Try it: Find each line of the material below in which the word "Repeated" occurs, and return it.

══ Materials provided

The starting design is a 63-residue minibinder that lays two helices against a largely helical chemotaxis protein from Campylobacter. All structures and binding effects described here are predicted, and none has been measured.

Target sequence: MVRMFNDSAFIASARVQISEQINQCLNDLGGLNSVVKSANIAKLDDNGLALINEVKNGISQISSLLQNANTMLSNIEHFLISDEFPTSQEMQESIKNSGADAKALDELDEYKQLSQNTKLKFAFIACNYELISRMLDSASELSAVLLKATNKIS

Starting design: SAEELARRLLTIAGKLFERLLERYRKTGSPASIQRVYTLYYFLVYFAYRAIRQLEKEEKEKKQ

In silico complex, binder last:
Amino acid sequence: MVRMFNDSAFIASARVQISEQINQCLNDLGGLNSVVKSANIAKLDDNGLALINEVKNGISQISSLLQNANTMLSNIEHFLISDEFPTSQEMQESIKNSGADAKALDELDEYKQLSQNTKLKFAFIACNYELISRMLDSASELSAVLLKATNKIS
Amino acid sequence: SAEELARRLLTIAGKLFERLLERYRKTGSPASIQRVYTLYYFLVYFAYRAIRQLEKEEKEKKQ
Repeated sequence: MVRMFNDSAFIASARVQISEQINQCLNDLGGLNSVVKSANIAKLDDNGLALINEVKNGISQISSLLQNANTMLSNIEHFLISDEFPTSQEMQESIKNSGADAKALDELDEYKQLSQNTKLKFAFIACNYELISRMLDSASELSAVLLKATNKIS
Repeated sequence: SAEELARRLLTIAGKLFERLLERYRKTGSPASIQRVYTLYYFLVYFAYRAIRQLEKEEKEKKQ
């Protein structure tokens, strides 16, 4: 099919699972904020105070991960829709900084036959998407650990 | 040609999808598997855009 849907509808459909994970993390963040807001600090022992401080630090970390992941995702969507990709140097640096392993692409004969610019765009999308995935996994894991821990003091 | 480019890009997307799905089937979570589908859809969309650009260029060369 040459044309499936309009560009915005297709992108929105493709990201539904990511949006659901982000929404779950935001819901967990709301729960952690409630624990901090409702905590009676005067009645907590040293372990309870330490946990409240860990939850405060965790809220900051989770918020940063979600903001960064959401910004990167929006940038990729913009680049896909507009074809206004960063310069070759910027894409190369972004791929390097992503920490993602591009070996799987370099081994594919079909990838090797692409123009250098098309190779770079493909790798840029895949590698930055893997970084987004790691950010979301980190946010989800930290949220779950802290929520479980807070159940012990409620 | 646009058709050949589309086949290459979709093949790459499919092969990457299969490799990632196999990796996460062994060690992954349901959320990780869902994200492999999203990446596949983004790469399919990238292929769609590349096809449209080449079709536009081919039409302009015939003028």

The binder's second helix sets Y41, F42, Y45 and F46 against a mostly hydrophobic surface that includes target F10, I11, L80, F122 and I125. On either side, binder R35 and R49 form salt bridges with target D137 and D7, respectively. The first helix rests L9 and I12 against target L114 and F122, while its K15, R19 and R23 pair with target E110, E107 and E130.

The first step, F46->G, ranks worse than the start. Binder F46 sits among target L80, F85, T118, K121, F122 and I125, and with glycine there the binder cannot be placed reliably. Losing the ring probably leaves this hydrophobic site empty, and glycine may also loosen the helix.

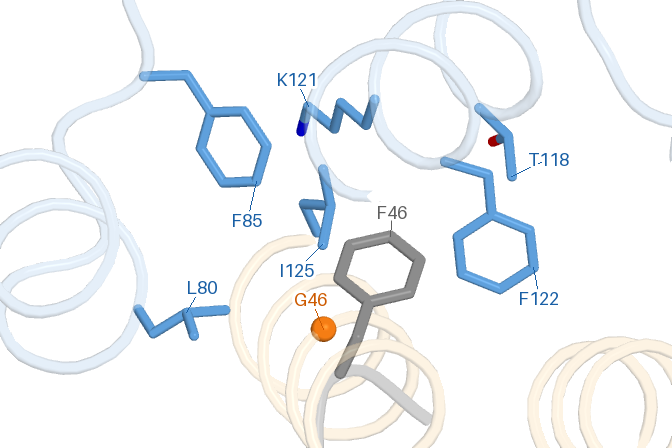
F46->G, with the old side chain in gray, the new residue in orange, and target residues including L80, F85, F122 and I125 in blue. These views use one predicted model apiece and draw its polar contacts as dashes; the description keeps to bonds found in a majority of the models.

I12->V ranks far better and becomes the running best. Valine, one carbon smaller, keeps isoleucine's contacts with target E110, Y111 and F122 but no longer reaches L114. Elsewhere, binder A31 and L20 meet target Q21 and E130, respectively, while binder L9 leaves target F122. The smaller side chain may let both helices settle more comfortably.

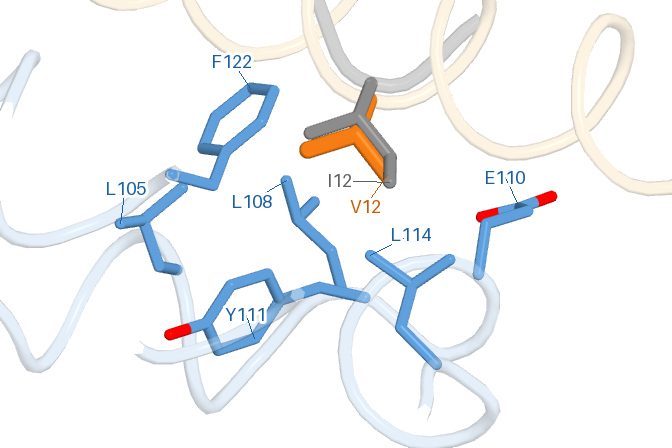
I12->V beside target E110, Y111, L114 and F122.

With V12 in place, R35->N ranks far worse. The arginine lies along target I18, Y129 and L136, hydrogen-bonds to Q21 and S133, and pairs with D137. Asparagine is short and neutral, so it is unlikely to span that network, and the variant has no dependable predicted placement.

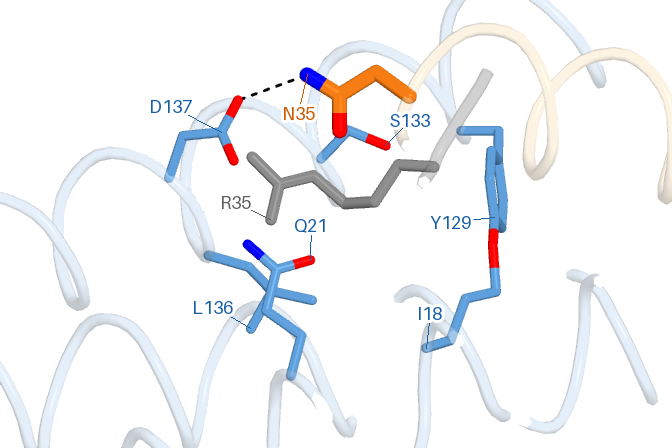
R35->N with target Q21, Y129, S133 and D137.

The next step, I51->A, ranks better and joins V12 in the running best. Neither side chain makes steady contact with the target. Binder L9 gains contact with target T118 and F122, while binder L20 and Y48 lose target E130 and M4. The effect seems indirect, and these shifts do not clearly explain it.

════

Response to this exercise:
Repeated sequence: MVRMFNDSAFIASARVQISEQINQCLNDLGGLNSVVKSANIAKLDDNGLALINEVKNGISQISSLLQNANTMLSNIEHFLISDEFPTSQEMQESIKNSGADAKALDELDEYKQLSQNTKLKFAFIACNYELISRMLDSASELSAVLLKATNKIS
Repeated sequence: SAEELARRLLTIAGKLFERLLERYRKTGSPASIQRVYTLYYFLVYFAYRAIRQLEKEEKEKKQ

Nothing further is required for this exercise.